“啊——”撕裂的痛楚从下体袭来,许漫痛苦地尖叫,原先含着的泪水也流了下来,他哀求,“不要了不要了,好痛!文卫哥,快出去呜呜呜……”
陆文卫额头冒出汗来,肉棒进到一半进不去了,被过紧的肉道挤压得钝痛。但他心里涌出了一股隐密的欢喜,多年的愿望终于要实现了,阿漫从头到脚都即将属于他。
龟头好像探到了一层薄膜,陆文卫坚定地说:“阿漫,以后我就是你唯一的男人。”
随即他用力一顶,许漫的惨叫声响起,伴随着陪伴许漫十几年的贞洁象征破裂。
许漫哀哀地哭泣,仰着脖子像一只痛苦高歌的天鹅,陆文卫一手紧紧抱着他安慰,另一只手准确地找到蜷缩在肉缝里的小豆子揉搓,“很快就不痛了哦,阿漫别哭。”

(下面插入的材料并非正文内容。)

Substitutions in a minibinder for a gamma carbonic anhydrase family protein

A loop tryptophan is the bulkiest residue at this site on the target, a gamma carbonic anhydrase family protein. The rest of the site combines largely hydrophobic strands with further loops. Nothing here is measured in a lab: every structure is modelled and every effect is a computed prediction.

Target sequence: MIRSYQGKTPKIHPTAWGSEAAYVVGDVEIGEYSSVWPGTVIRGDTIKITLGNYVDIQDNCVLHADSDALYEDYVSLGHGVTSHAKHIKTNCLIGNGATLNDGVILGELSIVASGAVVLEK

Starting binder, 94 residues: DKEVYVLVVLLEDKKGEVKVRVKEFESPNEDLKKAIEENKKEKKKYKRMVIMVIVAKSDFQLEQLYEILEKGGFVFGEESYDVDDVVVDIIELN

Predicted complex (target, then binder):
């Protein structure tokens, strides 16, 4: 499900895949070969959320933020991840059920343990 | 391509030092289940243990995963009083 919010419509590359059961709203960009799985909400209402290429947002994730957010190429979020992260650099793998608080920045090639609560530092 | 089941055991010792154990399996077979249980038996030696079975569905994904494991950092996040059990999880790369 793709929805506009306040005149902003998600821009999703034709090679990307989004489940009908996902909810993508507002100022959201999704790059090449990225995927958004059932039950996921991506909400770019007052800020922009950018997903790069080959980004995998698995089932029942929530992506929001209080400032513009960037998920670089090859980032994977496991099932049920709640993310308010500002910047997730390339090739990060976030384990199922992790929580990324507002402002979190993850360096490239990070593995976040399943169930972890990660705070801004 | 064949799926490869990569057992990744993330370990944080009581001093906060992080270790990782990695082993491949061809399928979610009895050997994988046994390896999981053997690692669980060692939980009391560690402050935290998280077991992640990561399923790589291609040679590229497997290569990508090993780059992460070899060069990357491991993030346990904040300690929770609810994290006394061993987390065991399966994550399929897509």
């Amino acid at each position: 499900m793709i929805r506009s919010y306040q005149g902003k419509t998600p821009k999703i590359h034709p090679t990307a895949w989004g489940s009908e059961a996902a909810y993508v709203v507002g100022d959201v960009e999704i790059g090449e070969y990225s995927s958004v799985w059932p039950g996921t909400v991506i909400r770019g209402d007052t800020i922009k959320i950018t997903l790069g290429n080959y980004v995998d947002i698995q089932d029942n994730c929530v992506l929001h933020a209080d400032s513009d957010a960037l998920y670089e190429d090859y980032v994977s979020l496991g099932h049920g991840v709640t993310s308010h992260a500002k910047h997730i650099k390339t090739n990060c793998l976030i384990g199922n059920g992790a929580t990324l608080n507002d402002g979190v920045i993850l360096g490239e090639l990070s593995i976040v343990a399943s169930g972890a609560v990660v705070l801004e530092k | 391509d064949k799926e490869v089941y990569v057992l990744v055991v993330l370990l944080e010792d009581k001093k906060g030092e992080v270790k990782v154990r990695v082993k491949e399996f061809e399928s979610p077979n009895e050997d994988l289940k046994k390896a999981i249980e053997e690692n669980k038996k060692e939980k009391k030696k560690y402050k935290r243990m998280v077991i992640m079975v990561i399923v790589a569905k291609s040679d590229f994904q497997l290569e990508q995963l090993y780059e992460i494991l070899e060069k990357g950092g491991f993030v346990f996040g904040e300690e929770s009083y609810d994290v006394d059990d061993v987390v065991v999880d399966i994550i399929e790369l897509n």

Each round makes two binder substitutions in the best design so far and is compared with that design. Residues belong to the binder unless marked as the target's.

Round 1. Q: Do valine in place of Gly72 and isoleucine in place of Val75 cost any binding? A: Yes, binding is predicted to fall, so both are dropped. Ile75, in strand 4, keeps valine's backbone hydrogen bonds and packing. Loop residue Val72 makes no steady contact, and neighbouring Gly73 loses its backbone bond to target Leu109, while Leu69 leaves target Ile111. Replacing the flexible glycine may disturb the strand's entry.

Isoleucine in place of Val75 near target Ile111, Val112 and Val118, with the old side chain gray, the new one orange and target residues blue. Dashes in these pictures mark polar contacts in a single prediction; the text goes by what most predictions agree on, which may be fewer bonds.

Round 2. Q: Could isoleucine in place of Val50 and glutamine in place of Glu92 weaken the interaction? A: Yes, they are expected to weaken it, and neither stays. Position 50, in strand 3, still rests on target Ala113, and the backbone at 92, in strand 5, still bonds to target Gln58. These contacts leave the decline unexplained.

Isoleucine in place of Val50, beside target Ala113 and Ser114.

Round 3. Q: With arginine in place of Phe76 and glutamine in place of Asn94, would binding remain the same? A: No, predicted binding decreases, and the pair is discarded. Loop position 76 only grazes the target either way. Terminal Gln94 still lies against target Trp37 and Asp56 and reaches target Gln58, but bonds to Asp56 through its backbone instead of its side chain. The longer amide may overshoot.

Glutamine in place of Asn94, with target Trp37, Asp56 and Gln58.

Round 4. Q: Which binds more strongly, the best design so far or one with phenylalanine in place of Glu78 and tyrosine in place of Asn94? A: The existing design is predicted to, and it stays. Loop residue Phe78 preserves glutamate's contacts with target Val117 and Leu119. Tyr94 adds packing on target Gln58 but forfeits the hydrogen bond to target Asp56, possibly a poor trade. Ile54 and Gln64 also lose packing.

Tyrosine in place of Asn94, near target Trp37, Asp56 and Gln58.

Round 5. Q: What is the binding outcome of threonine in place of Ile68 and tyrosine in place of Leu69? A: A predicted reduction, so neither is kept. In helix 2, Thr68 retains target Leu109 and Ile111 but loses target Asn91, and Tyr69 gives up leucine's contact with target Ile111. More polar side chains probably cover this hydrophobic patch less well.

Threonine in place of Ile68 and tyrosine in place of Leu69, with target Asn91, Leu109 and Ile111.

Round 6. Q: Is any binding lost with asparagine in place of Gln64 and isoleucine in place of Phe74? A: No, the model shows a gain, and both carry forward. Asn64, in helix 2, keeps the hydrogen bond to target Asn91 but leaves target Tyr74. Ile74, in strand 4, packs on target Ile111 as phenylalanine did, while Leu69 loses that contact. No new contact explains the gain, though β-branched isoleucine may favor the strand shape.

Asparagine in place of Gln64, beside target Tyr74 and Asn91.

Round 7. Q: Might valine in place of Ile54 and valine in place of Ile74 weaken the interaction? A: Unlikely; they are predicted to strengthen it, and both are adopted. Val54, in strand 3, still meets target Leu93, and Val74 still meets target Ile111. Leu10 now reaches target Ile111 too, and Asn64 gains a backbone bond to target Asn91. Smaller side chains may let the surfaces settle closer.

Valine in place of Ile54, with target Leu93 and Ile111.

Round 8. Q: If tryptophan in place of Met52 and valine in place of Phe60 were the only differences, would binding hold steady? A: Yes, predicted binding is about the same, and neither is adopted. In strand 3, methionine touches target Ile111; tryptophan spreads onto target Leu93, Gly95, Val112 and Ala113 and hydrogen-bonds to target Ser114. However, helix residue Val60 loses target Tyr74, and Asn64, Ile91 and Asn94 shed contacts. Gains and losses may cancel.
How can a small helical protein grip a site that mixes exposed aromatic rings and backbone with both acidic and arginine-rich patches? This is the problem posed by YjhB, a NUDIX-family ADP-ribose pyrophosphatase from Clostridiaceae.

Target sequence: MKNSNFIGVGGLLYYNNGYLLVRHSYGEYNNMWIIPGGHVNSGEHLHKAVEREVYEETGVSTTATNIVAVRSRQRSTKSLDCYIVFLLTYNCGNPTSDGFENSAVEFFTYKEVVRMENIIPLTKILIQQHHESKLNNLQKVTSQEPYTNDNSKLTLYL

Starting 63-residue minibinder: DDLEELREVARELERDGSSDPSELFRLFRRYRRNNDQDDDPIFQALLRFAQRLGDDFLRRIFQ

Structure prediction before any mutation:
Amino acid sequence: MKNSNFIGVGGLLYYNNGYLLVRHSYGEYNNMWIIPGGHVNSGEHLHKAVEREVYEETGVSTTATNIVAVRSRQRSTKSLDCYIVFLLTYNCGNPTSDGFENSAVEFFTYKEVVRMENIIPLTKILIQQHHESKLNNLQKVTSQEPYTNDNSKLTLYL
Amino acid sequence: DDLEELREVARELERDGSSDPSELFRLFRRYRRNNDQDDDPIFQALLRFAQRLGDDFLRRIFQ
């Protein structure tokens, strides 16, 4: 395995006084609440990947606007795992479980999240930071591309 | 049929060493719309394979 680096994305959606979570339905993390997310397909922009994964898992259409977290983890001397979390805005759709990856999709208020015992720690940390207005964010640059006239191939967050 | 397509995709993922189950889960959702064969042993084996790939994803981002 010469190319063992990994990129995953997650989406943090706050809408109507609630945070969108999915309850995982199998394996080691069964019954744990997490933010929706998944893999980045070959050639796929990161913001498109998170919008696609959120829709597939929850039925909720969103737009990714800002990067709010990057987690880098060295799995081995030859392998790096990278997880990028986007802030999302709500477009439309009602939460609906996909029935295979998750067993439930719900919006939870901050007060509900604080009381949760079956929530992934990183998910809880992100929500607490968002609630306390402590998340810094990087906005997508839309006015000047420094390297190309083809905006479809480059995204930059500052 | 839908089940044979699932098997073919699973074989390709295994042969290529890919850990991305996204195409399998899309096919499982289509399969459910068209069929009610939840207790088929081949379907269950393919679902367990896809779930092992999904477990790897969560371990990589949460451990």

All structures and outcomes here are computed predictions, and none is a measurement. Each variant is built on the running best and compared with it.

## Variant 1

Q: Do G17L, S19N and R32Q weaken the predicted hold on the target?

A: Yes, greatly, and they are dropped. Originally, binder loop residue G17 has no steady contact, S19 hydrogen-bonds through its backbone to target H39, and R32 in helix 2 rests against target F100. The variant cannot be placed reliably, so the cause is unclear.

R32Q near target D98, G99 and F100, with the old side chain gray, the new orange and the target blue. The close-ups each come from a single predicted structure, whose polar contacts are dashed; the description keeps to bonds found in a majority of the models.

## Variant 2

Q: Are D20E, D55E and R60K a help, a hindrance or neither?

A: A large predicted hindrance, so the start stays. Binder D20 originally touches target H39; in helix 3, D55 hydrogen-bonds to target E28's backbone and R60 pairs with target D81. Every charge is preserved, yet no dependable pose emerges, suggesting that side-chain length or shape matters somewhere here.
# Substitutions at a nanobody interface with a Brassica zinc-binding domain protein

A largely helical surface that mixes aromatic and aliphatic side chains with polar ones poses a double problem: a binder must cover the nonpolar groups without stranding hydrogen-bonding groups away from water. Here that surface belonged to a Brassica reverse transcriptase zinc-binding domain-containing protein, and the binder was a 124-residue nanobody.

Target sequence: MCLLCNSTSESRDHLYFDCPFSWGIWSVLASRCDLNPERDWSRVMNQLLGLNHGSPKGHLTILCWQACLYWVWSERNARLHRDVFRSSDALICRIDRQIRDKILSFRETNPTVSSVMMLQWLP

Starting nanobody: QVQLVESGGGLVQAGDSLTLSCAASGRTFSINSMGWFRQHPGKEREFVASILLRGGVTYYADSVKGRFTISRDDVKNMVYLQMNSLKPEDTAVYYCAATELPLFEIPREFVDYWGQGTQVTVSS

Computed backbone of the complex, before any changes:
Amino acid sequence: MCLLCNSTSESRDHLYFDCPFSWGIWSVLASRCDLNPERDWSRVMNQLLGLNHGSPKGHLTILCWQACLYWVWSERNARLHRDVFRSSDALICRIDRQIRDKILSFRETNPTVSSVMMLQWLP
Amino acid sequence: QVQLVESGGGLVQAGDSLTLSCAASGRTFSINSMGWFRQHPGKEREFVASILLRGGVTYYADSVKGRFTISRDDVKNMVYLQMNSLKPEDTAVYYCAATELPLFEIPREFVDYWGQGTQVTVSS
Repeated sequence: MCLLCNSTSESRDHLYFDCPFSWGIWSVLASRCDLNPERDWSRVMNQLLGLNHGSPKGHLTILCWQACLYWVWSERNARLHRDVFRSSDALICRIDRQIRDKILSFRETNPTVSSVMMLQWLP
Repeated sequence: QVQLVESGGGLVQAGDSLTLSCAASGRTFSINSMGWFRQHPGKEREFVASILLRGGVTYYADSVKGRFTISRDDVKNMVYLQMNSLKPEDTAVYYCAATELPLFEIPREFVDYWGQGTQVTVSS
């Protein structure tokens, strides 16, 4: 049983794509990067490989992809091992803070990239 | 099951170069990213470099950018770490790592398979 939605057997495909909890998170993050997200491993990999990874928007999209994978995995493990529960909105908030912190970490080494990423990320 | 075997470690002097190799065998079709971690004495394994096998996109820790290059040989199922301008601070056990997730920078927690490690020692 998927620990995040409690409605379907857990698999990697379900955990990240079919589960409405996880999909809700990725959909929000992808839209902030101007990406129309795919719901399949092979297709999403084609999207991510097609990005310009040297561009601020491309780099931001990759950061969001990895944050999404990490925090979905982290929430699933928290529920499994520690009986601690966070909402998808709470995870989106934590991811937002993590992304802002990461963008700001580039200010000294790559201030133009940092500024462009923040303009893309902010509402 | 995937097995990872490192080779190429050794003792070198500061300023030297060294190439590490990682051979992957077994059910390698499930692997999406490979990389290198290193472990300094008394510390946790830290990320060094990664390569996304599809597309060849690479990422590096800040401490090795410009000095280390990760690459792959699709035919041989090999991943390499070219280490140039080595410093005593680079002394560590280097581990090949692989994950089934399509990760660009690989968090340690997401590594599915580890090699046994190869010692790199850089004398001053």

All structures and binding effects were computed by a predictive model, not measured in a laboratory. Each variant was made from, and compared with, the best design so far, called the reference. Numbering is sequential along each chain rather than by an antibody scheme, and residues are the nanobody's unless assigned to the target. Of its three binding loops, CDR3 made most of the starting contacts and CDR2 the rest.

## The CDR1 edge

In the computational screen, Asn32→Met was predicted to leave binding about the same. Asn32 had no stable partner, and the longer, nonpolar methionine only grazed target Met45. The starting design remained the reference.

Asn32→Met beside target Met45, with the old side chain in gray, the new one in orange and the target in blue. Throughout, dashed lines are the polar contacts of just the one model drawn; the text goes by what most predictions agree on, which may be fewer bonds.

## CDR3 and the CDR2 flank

过了一会儿,一种痛又夹杂着愉快的奇怪感觉涌上身体,许漫的抽泣不知何时停止了,取而代之的是似欢乐似痛苦的呻吟。
“啊~好奇怪~呜呜……”
陆文卫知道许漫已经缓过来了,便轻轻摆动下体,想要带他尝试真正的快乐。
粗糙的柱身摩擦着细嫩的软肉,撕裂般的疼痛渐渐消失在重新泛起的麻痒中,早在许漫发现之前,肉道又开始按摩入侵体内的异物。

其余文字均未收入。